Vanni yang membantu mencari jurnalku di loker-loker kelas pun ikut panik. "Di rumah lo kali. Lo kan sering ceroboh kalo soal taruh-menaruh barang."

"Udah gue cari ke seluruh tempat, Vann. Tetep gak ada!" Kali ini aku mengobrak-abrik laci meja guru. Aku tau ini terkesan useless, tapi siapa tau jurnalku berada di sini.

Pokoknya, aku tak akan menyerah hingga aku menemukan jurnalku.

*

Aku menyerah!

Aku dan Vanni sudah mencarinya di mana-mana. Kelas, koperasi, halaman, bahkan toilet dan tempat sampah. Namun hasilnya nihil, aku sama sekali tak menemukan jurnal-ku!

Aku mengendarai matic-ku dengan lesu. Baru kali ini aku benar-benar stres ketika kehilangan sesuatu.

Kumatikan mesin motorku kala aku sudah memasuki halaman rumah. Aku tersenyum singkat pada tukang kebun yang bekerja di rumahku.

"Baru pulang, Hazel?" Sambut Mama kala aku membuka pintu utama.

Aku mengangguk lemah lalu masuk ke dalam rumah.

Kusadari Mama mengikutiku dari belakang. Sangat terdengar dari suara dentuman sandal rumah yang dipakai Mama bergesekan dengan lantai.

"Kamu kenapa, sayang?" Kini Mama berjalan bersisiran denganku. Dapat kurasakan kembali Mama melihatku dengan sorot yang khawatir walau aku sedang tak menatap Mama saat ini.

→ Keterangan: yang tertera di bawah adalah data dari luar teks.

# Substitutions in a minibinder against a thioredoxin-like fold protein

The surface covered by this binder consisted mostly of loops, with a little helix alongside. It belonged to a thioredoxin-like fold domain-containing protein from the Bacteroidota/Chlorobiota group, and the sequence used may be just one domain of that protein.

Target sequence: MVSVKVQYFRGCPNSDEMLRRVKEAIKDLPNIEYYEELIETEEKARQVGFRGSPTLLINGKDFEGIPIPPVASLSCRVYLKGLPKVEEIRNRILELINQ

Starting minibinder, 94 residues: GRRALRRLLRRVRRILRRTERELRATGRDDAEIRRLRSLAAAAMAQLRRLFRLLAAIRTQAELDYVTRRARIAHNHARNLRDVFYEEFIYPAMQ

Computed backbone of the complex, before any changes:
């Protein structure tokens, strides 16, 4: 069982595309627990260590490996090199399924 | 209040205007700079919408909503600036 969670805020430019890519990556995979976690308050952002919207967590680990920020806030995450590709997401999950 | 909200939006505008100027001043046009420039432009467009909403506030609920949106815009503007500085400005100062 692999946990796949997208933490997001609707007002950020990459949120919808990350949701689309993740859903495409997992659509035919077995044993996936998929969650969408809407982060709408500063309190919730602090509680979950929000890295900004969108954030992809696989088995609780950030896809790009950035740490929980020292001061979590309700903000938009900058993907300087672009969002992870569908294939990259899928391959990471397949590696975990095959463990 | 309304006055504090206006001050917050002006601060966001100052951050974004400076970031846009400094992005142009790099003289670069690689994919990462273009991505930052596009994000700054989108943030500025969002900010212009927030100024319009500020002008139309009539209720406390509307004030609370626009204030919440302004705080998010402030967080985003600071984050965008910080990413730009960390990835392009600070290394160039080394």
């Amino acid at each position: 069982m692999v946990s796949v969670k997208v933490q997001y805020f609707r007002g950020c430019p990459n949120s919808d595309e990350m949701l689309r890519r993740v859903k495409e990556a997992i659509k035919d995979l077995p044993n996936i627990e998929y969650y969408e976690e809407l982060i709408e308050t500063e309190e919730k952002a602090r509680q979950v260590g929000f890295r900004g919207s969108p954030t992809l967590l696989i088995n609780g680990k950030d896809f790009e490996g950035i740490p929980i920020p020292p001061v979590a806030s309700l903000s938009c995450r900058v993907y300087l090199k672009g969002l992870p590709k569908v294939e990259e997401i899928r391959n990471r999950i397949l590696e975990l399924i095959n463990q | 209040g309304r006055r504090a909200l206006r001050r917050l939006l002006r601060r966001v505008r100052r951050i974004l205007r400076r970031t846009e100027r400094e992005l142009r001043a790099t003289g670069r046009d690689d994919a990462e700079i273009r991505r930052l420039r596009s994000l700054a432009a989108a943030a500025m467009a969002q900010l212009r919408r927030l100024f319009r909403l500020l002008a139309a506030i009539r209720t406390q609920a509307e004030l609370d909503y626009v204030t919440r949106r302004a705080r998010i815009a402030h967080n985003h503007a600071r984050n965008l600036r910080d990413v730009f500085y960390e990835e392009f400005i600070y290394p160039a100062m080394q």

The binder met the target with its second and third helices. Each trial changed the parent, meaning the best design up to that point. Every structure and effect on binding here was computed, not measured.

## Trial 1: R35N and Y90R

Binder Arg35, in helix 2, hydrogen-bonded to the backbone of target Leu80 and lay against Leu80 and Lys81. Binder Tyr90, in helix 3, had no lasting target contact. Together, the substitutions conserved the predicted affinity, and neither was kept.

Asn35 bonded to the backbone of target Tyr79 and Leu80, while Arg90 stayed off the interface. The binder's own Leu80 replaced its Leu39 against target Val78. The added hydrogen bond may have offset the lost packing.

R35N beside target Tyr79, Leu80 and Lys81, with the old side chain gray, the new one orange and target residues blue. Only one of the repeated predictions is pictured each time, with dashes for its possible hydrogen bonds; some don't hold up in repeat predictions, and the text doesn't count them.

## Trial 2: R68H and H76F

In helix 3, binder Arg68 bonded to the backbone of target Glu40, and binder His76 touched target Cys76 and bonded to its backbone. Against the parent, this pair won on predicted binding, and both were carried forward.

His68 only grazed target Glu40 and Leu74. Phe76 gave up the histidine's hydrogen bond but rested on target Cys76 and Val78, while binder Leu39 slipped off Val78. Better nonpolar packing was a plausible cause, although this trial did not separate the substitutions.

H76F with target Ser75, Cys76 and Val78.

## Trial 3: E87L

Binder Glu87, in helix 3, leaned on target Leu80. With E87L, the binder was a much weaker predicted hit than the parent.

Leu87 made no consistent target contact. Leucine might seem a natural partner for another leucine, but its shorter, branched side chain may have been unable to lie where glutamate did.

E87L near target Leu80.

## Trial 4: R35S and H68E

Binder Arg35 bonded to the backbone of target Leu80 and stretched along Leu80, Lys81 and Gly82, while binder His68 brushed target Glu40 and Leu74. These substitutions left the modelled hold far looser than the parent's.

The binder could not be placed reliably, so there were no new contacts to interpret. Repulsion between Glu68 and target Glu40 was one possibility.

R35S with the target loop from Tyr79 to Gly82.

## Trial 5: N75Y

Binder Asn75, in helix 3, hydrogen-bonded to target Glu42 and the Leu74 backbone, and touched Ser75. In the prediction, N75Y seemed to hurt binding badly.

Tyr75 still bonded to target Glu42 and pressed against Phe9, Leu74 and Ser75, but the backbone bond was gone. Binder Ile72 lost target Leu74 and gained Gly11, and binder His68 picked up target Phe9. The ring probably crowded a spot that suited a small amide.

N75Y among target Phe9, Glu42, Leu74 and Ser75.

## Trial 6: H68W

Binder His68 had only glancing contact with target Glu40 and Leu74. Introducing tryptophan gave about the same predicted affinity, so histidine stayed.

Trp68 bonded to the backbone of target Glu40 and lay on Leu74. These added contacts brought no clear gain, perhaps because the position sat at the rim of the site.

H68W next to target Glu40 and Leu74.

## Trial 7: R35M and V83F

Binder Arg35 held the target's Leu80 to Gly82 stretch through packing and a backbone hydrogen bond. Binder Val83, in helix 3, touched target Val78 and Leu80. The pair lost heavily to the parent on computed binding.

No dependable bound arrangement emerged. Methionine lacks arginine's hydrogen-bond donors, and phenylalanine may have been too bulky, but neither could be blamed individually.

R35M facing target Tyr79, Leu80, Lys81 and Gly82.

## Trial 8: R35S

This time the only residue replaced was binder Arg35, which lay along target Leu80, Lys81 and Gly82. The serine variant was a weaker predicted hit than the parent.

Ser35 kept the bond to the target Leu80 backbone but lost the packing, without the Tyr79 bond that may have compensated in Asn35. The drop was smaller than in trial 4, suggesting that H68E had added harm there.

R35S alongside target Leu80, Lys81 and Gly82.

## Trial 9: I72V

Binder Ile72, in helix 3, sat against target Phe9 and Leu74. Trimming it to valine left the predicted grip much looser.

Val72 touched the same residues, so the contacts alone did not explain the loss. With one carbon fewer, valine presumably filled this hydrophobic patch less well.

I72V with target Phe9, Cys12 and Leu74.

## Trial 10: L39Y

"Jurnalnya hilang, Ma." Sambung kak Davian yang tengah menonton televisi.

"Bacot, ah." Aku mendengus lalu berjalan menuju kamarku dengan sedikit menghentakkan kaki.

Kuliah banyak liburnya, ya? Kenapa Kak Davian pulang ke rumah terus, sih? Yah, walau terkadang aku merindukannya. Namun sekarang aku ingin dia menghilang dari bumi untuk sementara.

*

"Laura, ayo dong belajar dulu." Aku menatap pasrah Laura yang sedang membaca komiknya.

"Bentar kak, lagi seru." Ucap Laura singkat. Lah, anak ini. Aku dibayar bukan untuk melihatnya membaca komik, 'kan?

Aku menghela napas lalu mengeluarkan kamera polaroid-ku. Kupotret Laura diam-diam. Setelah hasilnya keluar, aku menggoyangkannya agar fotonya cepat selesai.

Aku mencari-cari jurnalku di dalam tas. Kukeluarkan semua isi dalam tasku namun buku bersampul maroon itu tak terdapat di dalamnya.

Oh iya.

Aku baru ingat.

Jurnalku hilang sejak beberapa hari lalu.

Sial.

Aku menatap foto Laura yang baru saja kupotret tadi dengan lemas. Namun sedetik kemudian aku menatap gadis yang berada di sebelahku ini.

"Laura," Panggilku.

"Hm?" Sahutnya tanpa mengalihkan pandangannya dari komik detektif-nya itu.

"Waktu terakhir kakak ngajar, kamu liat ada buku yang ketinggalan, gak?" Tanyaku seraya menyesap lemon tea yang tadi disuguhkan.

Laura menggeleng, membuatku mendesah kecewa.

Kutatap jam tangan watch yang berada di pergelangan tangan kiriku. Oh bagus, jam sudah menunjukkan pukul setengah lima sore sementara aku belum mengajarkan apapun pada Laura.

Dengan terpaksa aku menarik komiknya lalu menaruhnya di atas meja yang berada jauh dari jangkauan gadis itu.

"Kakak!" Teriaknya kesal. Aku hanya mengidikkan kedua bahuku seraya mengambil spidol dan menuliskan rumus phytagoras di papan tulis.